_Exercise description_
In the data that follows, find the line with "Target, an ArsC"; transcribe it, every later line up to the one with "The two are", and that line as well, exactly and with no others.

-=-=-=-=-

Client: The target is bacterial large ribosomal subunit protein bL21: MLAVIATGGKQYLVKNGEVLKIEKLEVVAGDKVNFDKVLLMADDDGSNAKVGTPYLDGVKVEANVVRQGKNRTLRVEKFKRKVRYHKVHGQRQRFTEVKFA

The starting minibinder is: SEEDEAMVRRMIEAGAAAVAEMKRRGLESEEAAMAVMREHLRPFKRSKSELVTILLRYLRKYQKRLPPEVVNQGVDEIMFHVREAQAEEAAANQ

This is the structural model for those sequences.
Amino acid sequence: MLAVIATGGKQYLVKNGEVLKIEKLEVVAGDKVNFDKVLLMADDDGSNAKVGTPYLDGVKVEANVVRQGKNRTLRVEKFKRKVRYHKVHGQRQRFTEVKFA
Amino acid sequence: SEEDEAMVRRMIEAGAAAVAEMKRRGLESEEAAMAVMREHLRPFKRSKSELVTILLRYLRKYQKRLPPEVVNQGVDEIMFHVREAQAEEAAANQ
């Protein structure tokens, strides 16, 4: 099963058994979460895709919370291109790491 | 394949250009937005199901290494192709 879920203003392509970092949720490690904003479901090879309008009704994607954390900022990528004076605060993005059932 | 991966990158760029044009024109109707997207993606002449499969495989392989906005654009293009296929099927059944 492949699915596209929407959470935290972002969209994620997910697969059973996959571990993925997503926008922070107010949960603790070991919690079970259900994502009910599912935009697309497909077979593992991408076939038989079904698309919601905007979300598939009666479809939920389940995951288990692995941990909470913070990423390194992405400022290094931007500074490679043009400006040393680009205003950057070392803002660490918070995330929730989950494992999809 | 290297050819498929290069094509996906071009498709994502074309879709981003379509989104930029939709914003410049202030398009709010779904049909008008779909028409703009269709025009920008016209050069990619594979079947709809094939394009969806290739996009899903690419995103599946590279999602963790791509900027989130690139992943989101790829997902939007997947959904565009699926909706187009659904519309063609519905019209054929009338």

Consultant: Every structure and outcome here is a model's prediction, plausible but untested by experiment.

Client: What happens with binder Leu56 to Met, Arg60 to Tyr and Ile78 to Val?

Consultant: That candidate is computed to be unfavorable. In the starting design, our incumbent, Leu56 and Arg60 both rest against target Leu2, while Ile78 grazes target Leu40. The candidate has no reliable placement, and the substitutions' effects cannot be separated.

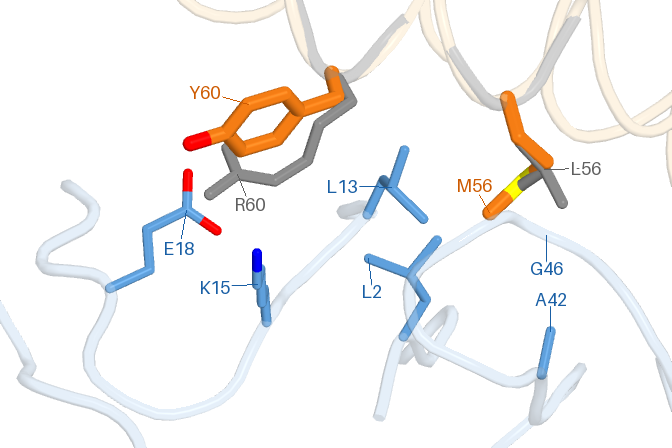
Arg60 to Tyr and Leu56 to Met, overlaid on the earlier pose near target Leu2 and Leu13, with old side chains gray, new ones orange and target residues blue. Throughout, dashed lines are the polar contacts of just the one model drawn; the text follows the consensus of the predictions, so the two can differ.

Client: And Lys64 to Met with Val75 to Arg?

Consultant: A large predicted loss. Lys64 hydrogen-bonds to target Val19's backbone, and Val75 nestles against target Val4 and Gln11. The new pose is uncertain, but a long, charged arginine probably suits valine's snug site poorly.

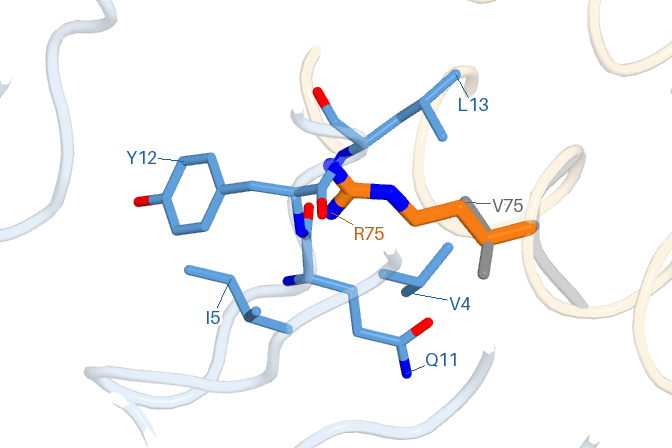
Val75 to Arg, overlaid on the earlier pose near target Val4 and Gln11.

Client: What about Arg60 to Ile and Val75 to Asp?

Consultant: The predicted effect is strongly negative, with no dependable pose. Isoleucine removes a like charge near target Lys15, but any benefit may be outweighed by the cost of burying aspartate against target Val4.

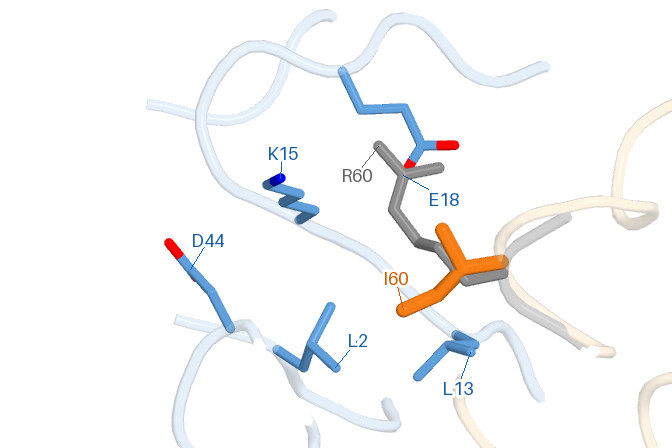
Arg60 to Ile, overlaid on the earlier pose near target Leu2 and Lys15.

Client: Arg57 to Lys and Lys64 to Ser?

-=-=-=-=-

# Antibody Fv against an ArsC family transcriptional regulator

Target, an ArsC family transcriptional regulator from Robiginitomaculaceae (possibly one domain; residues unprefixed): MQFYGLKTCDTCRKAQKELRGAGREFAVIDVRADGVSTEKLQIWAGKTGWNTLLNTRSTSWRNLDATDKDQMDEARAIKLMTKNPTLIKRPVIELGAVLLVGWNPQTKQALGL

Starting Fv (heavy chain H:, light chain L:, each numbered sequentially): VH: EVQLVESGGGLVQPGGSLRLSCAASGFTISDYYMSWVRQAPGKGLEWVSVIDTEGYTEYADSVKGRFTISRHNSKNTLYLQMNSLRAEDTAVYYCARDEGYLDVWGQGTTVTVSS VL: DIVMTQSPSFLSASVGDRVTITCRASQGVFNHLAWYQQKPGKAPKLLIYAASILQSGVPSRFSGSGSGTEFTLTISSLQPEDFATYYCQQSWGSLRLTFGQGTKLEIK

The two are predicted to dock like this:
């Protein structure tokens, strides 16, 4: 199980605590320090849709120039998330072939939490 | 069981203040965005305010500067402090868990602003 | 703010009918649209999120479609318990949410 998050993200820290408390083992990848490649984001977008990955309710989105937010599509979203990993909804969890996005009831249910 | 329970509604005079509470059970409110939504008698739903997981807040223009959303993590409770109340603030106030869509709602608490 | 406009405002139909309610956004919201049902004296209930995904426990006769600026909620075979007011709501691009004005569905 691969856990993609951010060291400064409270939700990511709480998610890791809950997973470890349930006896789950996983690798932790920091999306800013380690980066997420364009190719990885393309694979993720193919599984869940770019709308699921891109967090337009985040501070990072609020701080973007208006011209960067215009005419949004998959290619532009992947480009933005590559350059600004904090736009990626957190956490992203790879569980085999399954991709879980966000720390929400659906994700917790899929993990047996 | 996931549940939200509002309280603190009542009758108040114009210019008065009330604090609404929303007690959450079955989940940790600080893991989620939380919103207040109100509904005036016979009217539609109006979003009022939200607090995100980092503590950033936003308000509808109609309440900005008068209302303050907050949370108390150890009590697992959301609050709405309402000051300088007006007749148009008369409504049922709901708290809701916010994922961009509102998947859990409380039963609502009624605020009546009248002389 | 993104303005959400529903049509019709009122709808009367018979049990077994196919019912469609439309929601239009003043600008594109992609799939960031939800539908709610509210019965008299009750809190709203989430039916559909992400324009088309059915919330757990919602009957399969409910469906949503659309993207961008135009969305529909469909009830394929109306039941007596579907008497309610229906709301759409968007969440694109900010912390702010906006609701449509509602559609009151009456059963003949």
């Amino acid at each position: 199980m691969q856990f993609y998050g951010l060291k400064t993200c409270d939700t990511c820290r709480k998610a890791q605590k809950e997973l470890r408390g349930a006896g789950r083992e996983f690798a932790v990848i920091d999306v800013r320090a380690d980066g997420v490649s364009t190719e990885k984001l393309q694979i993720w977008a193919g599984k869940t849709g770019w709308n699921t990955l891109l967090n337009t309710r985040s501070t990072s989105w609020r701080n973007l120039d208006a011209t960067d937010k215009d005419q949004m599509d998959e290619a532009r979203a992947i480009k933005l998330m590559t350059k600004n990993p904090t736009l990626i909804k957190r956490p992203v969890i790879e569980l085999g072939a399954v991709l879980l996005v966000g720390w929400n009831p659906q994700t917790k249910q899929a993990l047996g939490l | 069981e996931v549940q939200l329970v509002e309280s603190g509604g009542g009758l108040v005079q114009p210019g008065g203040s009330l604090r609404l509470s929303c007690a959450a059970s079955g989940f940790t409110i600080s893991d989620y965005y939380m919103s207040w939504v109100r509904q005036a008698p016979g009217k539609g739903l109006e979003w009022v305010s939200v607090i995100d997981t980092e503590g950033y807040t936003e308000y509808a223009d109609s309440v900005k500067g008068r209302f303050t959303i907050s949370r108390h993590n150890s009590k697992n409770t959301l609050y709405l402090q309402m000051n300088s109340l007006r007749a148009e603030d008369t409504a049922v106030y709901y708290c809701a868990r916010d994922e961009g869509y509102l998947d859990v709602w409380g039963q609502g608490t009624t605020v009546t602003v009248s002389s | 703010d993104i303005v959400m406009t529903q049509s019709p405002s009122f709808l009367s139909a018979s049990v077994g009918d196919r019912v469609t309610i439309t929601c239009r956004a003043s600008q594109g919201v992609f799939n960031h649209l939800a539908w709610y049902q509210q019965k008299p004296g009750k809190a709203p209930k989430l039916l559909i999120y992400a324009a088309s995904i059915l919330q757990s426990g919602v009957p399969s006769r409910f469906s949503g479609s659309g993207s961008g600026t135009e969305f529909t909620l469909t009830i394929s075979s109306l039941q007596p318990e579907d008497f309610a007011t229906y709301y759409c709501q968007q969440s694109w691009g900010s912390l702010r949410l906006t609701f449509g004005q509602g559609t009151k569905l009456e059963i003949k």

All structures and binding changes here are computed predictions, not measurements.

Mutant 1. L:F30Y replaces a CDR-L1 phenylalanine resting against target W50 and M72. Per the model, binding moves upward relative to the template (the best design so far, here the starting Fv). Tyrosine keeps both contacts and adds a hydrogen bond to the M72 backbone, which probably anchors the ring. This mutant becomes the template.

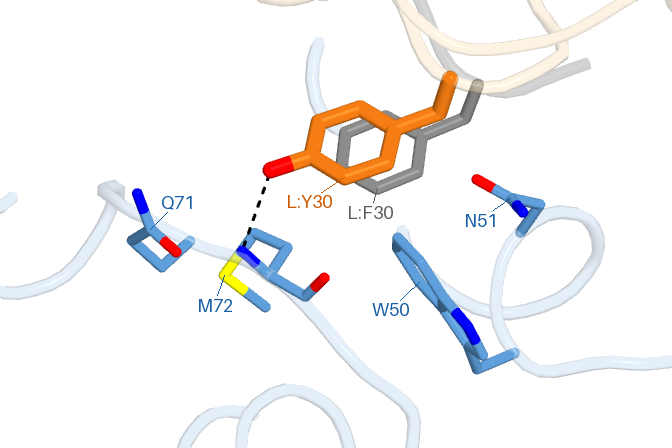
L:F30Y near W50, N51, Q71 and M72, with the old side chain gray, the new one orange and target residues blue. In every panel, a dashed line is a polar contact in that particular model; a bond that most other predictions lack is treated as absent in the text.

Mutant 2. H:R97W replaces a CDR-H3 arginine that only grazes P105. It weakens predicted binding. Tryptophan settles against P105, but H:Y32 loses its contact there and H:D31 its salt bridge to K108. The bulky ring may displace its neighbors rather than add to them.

-=-=-=-=-

_Reply to the exercise_
Target, an ArsC family transcriptional regulator from Robiginitomaculaceae (possibly one domain; residues unprefixed): MQFYGLKTCDTCRKAQKELRGAGREFAVIDVRADGVSTEKLQIWAGKTGWNTLLNTRSTSWRNLDATDKDQMDEARAIKLMTKNPTLIKRPVIELGAVLLVGWNPQTKQALGL

Starting Fv (heavy chain H:, light chain L:, each numbered sequentially): VH: EVQLVESGGGLVQPGGSLRLSCAASGFTISDYYMSWVRQAPGKGLEWVSVIDTEGYTEYADSVKGRFTISRHNSKNTLYLQMNSLRAEDTAVYYCARDEGYLDVWGQGTTVTVSS VL: DIVMTQSPSFLSASVGDRVTITCRASQGVFNHLAWYQQKPGKAPKLLIYAASILQSGVPSRFSGSGSGTEFTLTISSLQPEDFATYYCQQSWGSLRLTFGQGTKLEIK

The two are predicted to dock like this:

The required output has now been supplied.